Polish lawyer Raphäel Lemkin developed the concept of genocide partly in response to the Holocaust, but also in response to previous instances in which he considered entire nations, and ethnic and religious groups had been targeted for destruction. Likewise, since the Holocaust took place, several genocides were perpetrated. However, lawyers, historians and social scientists do not always agree on whether the term is relevant to particular situations and may refer to other terms/definitions, such as “crime against humanity” for instance.
In December 1948, the United Nations General Assembly adopted the Convention on the Prevention and Punishment of the Crime of Genocide which established genocide as a crime under international law. The convention set out five activities which, individually or together, could constitute genocide:
- Killing members of the group;
- Causing serious bodily or mental harm to members of the group;
- Deliberately inflicting on the group conditions of life calculated to
bring about its physical destruction in whole or in part;
- Imposing measures intended to prevent births within the group;
- Forcibly transferring children of the group to another group.
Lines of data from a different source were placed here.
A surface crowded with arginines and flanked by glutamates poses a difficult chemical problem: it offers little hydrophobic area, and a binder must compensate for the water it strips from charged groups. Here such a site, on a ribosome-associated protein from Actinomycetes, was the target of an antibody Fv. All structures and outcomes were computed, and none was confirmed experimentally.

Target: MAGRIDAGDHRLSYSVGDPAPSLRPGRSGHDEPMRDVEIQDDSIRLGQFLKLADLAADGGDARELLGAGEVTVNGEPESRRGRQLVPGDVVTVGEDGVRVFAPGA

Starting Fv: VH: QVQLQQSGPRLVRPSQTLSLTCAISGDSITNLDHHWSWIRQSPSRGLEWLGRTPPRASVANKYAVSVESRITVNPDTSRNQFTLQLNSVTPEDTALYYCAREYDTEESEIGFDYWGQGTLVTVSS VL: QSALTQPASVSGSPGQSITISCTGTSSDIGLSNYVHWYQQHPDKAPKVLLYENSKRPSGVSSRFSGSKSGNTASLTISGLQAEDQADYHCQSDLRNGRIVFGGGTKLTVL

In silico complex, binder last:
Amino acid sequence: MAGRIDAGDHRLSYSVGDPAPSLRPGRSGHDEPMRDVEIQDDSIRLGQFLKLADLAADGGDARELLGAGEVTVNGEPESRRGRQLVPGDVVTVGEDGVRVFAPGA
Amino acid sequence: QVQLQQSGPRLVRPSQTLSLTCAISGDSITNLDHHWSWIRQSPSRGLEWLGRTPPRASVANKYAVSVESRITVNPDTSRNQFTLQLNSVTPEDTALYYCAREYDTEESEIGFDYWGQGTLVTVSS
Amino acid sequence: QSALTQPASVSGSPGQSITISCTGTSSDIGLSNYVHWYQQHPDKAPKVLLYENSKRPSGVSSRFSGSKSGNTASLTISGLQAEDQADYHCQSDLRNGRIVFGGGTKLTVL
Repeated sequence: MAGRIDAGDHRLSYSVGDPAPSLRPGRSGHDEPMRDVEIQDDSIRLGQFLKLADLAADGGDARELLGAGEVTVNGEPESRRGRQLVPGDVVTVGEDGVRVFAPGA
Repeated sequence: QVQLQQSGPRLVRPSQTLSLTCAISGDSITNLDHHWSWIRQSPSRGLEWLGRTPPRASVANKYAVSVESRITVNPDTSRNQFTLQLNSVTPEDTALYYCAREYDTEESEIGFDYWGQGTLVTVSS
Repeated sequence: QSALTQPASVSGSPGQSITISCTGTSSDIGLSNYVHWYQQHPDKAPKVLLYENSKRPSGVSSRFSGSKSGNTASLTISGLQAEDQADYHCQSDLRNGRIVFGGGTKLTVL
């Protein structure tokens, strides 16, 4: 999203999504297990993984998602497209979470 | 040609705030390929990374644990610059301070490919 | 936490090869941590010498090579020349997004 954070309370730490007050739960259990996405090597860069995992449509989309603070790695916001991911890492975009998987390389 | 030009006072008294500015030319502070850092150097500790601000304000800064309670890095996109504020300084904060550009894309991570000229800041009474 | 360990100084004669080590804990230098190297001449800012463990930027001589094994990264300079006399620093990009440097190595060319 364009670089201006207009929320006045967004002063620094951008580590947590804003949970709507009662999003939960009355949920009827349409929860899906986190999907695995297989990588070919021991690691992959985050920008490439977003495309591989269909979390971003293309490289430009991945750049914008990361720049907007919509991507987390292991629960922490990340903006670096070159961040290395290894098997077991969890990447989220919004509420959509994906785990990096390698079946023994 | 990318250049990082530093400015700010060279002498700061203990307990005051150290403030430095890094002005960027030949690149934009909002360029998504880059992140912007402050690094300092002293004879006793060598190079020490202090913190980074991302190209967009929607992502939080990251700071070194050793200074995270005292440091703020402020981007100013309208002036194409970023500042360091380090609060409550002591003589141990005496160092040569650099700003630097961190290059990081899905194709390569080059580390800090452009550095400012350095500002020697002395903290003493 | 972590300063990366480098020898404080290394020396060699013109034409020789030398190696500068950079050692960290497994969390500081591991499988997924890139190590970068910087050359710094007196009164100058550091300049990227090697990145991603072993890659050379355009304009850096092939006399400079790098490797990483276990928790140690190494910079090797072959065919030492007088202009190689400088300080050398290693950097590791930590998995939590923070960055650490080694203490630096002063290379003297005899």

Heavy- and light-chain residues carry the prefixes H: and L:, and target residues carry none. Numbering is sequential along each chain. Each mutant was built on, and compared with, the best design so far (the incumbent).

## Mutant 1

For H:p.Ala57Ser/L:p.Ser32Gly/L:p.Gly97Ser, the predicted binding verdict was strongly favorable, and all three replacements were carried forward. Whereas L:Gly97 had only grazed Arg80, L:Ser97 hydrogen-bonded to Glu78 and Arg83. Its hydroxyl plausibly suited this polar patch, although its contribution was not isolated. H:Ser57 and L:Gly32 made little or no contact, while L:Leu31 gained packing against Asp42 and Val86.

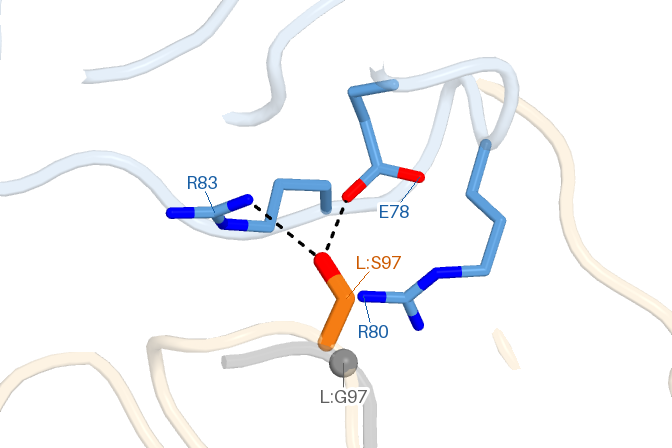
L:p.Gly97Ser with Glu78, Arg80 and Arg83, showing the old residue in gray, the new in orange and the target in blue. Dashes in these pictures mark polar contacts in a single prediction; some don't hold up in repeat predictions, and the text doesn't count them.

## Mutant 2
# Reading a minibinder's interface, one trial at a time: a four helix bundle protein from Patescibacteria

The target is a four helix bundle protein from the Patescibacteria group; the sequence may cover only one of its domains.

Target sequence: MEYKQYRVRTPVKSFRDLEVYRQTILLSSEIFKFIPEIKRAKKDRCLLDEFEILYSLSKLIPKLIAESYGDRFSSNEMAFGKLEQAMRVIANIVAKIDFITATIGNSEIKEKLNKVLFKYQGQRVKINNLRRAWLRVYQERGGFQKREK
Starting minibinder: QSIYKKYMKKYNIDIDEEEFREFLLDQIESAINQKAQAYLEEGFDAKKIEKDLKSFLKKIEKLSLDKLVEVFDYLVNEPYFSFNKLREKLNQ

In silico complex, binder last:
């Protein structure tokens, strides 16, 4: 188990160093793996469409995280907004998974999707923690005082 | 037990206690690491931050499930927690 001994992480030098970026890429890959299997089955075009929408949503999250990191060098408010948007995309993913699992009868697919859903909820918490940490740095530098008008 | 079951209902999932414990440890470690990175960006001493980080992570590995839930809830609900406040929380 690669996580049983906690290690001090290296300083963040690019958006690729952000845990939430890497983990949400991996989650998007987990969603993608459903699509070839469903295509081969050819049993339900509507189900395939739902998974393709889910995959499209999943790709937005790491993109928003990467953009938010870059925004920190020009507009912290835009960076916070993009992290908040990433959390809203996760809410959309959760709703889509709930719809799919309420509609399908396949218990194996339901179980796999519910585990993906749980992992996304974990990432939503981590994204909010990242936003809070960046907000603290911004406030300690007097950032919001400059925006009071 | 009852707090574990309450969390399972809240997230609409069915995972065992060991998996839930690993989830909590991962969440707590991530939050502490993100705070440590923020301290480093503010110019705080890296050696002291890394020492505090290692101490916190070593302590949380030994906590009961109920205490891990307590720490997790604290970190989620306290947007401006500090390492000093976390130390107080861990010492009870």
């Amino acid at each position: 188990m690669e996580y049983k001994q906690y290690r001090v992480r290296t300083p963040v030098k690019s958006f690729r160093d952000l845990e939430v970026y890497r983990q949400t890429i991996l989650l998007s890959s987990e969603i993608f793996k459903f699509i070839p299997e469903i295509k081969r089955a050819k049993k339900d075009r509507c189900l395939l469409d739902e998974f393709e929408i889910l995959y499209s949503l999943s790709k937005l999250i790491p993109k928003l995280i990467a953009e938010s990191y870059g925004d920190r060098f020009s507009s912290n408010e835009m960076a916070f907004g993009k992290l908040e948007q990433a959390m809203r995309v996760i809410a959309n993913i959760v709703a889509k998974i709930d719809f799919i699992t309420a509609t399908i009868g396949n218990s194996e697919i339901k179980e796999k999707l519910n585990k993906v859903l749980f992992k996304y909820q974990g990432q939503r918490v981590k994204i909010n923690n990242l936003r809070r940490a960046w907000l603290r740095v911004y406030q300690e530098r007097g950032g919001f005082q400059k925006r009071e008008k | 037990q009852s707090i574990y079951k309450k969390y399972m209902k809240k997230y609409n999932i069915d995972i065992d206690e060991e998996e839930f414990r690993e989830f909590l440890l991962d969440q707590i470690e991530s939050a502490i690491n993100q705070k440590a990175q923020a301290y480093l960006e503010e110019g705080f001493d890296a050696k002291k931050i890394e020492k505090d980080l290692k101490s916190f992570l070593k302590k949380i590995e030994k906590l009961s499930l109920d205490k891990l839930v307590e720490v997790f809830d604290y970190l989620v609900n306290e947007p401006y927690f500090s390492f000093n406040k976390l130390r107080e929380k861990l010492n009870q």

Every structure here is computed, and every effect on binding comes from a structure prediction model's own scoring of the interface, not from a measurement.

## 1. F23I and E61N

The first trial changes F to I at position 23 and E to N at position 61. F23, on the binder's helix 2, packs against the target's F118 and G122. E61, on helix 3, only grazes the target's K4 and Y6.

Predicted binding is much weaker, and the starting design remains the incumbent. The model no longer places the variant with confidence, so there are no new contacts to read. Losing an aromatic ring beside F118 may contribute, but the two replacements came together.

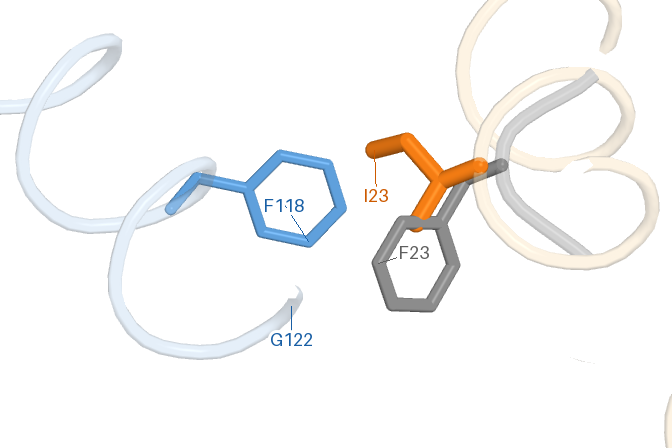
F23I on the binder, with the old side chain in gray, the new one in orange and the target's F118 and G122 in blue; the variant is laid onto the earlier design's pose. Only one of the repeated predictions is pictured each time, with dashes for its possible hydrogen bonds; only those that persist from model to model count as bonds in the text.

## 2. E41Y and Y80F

Two events have been determined as genocide since the Holocaust by international competent bodies:
The International Criminal Tribunal for Rwanda determined the killing of Tutsi and moderate Hutu in Rwanda in 1994 to be genocide. Approximately 100 days between April and July 1994, between 500,000 and 1,000,000 Rwandans, the overwhelming majority of them Tutsis, were killed by the country’s Hutu-run government. The victims were mainly killed face-to-face with machetes and clubs, often in their homes or churches, where they had fled seeking sanctuary.
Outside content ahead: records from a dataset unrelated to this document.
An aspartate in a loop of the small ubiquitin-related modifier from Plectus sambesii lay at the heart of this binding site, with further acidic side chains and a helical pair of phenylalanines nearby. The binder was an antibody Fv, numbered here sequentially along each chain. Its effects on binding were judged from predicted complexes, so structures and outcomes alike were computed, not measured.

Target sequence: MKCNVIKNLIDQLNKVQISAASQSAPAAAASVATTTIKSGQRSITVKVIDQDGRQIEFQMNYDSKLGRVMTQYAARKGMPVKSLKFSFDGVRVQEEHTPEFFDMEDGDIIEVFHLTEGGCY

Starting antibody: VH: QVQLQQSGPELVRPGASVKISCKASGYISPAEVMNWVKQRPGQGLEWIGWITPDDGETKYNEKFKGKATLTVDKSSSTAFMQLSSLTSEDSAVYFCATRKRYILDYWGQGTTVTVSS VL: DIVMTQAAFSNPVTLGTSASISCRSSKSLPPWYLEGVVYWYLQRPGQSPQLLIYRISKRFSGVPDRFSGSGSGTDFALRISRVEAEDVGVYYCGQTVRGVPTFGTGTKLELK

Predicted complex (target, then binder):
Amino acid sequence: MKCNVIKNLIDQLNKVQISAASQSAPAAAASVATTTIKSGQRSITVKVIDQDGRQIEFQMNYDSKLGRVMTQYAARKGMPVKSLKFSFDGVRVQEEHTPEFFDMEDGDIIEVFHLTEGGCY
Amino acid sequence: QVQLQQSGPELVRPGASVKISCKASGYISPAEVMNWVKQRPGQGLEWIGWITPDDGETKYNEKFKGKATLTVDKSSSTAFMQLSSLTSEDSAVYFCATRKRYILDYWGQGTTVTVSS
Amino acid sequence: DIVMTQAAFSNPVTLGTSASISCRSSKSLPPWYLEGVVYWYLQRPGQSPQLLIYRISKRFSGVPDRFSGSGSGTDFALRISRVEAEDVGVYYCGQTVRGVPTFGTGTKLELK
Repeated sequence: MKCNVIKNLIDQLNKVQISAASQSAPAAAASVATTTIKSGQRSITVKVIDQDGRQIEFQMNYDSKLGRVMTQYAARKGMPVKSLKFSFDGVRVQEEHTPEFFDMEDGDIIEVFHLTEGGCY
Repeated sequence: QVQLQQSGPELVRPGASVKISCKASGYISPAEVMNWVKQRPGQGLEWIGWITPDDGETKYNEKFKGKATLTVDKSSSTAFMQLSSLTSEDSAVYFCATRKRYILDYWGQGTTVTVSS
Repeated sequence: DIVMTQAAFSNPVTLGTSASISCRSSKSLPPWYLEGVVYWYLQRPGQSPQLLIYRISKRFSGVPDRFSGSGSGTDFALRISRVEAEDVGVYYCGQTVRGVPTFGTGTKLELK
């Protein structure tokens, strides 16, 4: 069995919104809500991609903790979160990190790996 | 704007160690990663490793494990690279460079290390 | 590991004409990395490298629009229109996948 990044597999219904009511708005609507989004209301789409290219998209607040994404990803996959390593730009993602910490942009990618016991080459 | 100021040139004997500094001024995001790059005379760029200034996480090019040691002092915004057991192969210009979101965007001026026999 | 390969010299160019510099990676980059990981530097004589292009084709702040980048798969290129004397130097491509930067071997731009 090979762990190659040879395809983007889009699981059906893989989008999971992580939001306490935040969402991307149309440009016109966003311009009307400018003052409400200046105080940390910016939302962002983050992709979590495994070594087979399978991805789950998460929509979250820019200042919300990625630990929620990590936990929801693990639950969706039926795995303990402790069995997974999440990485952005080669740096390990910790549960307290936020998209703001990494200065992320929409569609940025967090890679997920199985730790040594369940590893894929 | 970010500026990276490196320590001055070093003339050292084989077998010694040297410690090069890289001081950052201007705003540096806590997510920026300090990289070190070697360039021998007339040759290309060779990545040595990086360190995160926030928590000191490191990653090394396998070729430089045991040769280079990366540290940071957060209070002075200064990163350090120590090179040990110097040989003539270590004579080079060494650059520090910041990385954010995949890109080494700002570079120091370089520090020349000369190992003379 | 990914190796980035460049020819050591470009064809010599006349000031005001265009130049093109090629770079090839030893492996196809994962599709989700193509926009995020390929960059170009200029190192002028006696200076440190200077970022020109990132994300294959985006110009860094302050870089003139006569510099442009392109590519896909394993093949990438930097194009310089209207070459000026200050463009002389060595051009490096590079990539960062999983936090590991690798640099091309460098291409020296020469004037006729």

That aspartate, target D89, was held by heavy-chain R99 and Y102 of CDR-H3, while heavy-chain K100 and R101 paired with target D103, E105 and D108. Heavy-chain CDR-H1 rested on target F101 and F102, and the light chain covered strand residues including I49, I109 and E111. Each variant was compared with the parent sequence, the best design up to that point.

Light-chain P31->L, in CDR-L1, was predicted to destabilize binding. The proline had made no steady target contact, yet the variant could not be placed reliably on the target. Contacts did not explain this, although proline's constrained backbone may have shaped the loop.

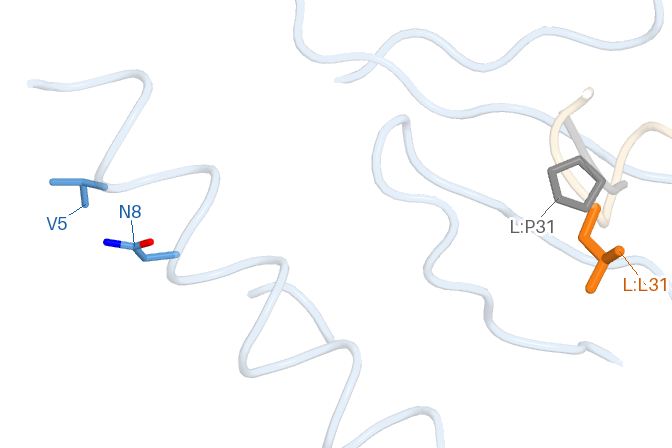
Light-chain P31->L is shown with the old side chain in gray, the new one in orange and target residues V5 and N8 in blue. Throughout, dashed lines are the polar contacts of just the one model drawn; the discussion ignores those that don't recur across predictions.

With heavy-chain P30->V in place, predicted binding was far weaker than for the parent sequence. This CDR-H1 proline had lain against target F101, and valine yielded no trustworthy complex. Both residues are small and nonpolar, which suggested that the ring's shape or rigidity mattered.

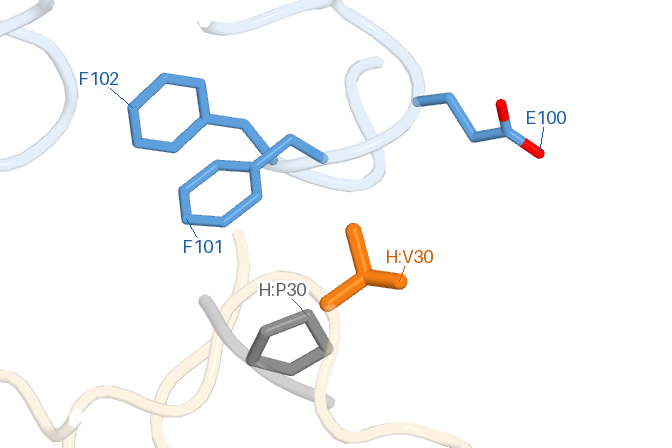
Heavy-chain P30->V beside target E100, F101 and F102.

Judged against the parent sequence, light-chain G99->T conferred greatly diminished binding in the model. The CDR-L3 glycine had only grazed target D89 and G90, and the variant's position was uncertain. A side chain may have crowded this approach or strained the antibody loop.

In addition, the 1995 slaughter of Bosnian Muslims by Bosnian Serbs at Srebrenica in Bosnia has been deemed to have been a genocide by the International Criminal Tribunal for the former Yugoslavia.
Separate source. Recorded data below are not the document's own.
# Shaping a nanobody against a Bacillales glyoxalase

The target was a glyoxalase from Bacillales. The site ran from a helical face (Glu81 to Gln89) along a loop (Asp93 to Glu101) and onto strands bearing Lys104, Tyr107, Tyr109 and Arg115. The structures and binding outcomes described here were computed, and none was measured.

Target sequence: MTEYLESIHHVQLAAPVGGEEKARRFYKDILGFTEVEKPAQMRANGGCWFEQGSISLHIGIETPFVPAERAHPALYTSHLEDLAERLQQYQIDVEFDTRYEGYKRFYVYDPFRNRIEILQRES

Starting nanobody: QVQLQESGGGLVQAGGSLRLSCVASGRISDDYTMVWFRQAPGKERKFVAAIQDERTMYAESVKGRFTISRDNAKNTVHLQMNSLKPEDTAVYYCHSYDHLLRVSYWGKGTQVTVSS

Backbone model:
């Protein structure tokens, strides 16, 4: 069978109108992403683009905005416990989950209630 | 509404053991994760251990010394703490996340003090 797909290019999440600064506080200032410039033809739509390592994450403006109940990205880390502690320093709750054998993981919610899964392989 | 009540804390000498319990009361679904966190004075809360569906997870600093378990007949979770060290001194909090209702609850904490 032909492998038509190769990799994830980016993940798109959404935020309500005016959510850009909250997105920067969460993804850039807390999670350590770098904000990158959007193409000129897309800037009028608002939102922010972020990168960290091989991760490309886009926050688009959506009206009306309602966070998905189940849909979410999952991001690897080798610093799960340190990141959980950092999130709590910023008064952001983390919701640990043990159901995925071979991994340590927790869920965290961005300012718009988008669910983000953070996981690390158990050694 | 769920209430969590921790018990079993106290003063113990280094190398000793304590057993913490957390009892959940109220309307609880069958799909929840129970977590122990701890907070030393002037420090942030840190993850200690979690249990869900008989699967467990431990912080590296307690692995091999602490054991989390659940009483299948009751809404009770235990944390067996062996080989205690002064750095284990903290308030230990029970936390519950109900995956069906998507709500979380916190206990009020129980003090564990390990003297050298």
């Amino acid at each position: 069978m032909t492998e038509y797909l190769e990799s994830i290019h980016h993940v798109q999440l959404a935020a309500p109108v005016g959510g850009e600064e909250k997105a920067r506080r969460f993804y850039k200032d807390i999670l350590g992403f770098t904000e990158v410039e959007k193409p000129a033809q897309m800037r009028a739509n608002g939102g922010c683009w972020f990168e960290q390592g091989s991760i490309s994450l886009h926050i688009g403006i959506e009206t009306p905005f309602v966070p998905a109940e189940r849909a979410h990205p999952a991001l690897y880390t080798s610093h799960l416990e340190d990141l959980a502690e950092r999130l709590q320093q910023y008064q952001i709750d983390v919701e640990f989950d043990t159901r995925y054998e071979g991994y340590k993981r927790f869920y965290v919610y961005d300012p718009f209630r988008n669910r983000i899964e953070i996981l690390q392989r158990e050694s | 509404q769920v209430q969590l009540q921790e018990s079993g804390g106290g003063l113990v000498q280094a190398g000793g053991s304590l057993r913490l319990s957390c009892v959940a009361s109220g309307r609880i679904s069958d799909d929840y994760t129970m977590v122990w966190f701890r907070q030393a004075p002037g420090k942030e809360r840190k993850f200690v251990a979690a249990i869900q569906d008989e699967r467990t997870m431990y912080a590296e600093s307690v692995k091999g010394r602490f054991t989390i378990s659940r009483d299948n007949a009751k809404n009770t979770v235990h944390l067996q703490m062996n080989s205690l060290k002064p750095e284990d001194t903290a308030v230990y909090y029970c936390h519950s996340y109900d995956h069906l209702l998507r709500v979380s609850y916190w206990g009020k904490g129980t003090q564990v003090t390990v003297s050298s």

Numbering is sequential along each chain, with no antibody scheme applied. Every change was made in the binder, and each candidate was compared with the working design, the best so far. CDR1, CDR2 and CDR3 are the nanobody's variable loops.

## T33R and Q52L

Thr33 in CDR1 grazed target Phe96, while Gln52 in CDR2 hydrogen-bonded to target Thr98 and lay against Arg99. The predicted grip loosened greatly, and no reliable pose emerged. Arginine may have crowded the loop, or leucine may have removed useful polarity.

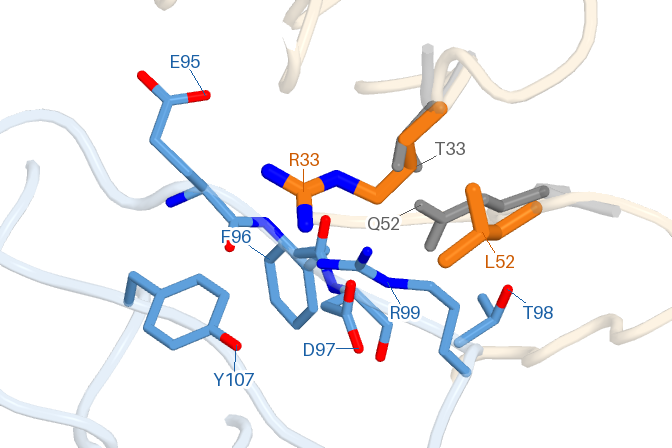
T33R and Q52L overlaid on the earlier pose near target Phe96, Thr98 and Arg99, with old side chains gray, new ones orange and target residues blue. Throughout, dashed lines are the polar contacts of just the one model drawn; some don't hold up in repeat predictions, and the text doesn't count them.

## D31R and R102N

This does not mean that other episodes of mass atrocities cannot be qualified as genocide from an academic perspective. Furthermore, crimes than may not meet the legal definition of genocide and would better qualify as “crimes against humanity” or “war crimes” can equally be devastating. Debates about definitions and the nature of particular crimes are important and necessary, but there cannot be a discussion about ranking victims’ sufferings.